Extreme Greed, Rising Active Addresses, and Record Hash Rate
The Fear and Greed Index is at 84, indicating Extreme Greed, which often signals potential tops in the short term. However,sustained levels of greed during bull markets (like now) often align with parabolic price increases before final peaks. In other words, this precedes short-term pullbacks because of market exuberance.
The number of active addresses is increasing and as of December 4, 2024, was 893,426, suggesting heightened interest and usage of the Bitcoin network.
Bitcoin’s hash rate is rising, at around 792 EH/s currently, reflecting miner confidence and network security, which are long-term bullish signals. Bitcoin’s price tends to follow the hash rate; the more confident miners are about price appreciation, the less likely they are to sell.

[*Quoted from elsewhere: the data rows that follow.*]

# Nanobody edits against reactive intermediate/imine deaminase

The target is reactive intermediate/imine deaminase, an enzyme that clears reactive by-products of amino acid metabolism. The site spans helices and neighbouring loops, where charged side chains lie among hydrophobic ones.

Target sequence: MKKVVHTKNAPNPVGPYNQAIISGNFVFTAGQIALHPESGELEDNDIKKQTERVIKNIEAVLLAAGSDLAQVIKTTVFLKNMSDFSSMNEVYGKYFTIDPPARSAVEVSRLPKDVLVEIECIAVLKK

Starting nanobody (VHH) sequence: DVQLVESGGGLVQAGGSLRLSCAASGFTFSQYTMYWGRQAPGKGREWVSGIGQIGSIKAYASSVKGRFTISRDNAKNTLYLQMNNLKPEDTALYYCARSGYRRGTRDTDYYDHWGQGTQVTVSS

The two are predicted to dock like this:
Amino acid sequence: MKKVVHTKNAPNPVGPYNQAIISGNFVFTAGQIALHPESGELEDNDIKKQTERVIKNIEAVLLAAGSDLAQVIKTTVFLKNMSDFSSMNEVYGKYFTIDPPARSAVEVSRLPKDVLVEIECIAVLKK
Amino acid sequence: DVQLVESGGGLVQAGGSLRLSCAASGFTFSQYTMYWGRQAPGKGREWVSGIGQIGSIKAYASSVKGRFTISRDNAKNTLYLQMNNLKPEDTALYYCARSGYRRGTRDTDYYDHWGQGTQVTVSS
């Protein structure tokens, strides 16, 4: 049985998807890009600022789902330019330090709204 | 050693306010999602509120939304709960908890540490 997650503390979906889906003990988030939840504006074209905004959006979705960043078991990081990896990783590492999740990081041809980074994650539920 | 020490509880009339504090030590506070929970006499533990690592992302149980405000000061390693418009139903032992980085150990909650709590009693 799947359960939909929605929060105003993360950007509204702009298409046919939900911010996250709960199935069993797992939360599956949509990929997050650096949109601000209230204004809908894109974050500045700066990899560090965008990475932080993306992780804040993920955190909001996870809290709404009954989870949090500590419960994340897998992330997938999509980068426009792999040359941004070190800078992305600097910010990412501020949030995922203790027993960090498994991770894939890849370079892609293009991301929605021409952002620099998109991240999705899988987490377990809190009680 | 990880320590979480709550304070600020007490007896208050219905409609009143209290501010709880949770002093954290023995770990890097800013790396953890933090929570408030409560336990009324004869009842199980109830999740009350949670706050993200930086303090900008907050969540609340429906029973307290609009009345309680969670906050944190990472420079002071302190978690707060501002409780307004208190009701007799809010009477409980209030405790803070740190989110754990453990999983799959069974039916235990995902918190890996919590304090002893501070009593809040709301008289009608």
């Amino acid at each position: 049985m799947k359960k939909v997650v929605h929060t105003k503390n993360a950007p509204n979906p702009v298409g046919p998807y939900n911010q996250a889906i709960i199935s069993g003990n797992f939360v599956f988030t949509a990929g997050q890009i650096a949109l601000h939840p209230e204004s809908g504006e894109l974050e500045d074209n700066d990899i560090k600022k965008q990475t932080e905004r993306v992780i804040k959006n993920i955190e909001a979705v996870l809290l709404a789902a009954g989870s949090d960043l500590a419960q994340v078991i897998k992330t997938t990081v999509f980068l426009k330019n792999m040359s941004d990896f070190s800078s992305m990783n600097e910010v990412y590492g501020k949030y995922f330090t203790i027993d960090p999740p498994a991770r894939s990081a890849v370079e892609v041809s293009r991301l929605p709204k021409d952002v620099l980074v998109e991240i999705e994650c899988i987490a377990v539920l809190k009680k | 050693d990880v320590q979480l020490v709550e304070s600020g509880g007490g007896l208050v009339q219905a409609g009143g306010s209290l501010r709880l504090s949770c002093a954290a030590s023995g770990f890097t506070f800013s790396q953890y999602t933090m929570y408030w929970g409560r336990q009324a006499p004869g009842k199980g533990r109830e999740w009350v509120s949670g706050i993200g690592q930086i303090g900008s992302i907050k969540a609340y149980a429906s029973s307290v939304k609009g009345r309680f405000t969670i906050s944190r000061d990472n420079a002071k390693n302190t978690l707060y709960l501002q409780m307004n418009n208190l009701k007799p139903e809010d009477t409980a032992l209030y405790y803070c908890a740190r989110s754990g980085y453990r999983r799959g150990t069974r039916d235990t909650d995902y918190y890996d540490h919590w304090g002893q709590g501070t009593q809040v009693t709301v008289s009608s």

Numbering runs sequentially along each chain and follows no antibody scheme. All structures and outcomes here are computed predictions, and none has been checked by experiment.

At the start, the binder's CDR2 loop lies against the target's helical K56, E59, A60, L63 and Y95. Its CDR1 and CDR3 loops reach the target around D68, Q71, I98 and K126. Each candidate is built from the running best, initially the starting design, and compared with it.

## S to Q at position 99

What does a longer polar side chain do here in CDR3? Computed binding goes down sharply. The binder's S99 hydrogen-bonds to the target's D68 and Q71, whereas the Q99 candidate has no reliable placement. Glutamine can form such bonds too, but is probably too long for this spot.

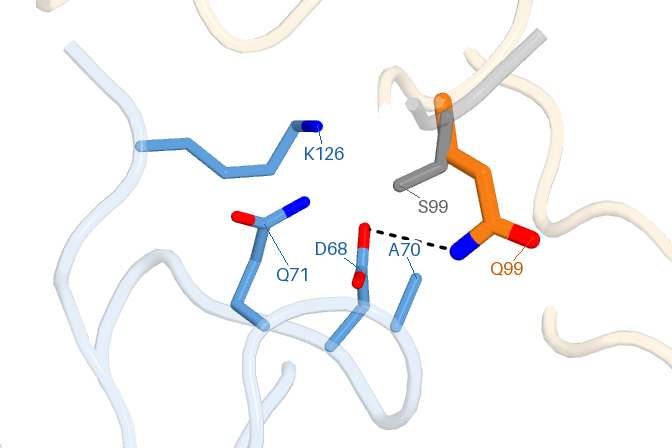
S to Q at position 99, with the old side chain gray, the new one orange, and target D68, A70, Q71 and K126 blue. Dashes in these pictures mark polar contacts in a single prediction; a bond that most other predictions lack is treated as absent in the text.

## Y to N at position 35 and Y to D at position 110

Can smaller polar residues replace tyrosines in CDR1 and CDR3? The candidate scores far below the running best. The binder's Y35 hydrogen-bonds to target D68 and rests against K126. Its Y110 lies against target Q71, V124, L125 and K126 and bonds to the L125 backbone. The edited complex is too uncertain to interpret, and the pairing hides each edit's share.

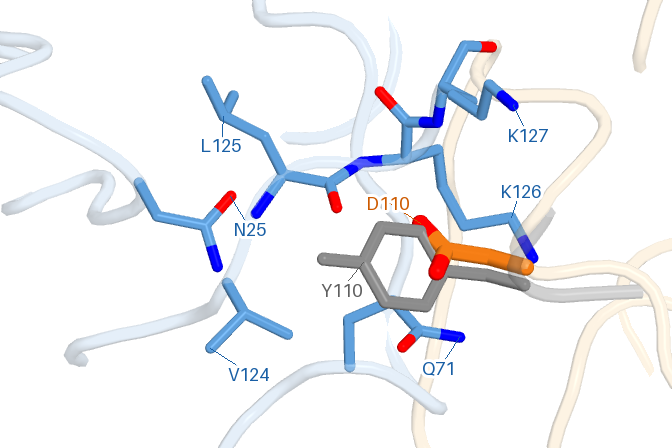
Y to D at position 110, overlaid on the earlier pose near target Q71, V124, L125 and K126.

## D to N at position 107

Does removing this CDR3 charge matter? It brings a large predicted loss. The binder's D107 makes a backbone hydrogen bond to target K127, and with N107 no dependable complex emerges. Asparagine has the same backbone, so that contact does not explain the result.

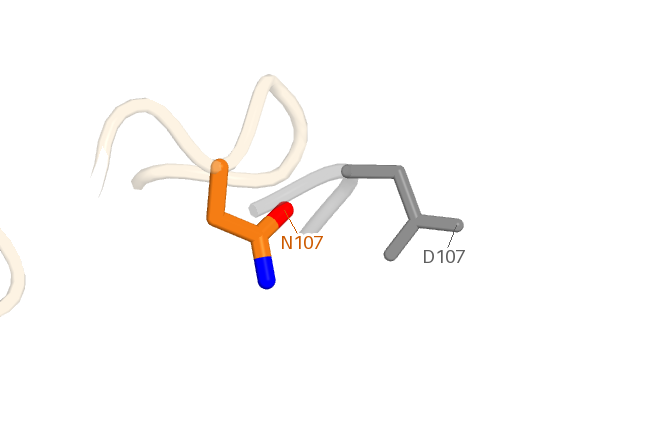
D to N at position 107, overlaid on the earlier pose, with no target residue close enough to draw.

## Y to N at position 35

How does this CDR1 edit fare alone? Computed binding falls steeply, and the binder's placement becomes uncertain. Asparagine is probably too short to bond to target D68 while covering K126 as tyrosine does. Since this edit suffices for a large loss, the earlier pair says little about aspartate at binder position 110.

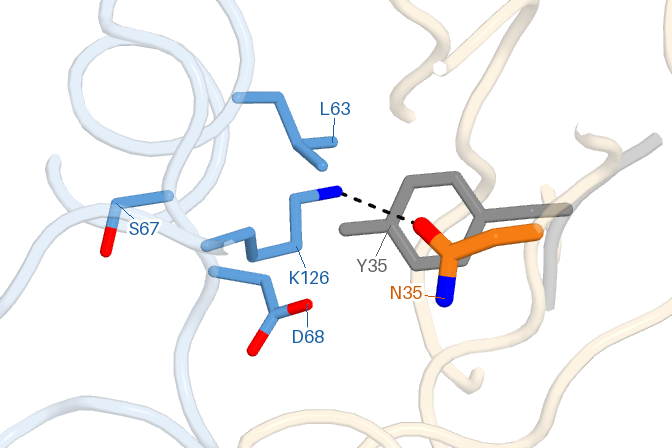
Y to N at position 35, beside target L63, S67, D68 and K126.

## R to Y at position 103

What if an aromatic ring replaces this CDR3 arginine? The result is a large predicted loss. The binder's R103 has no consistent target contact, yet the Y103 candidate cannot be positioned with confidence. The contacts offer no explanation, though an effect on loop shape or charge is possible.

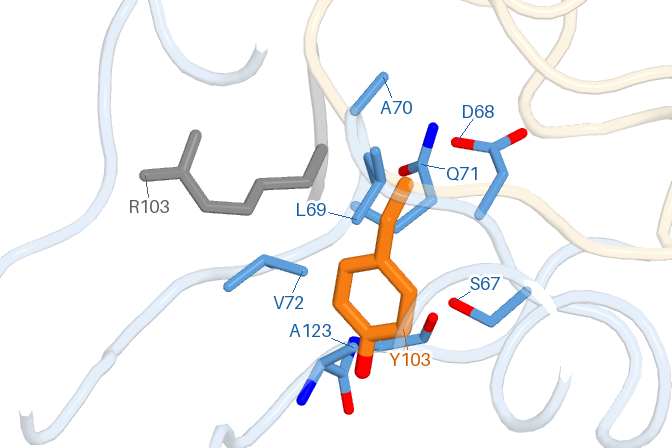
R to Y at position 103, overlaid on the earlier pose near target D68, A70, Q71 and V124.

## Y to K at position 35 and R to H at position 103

Weekly Golden Cross Signals Bull Market with $150K-$250K Potential
The weekly Golden Cross, where the 50-week moving average (MA) crosses above the 200-week MA, is a highly significant signal for long-term investors because it often marks the start of major bull markets and the conclusion of prolonged bearish phases.The previous instance of this signal occurred when Bitcoin recovered from the 2018 bear market and eventually surged to its all-time high of $69,000 in 2021.
Mirroring its behavior in previous bull cycles, this signal repeated in early 2024, preceding Bitcoin’s parabolic rise, reaching $101K as of now. Previous …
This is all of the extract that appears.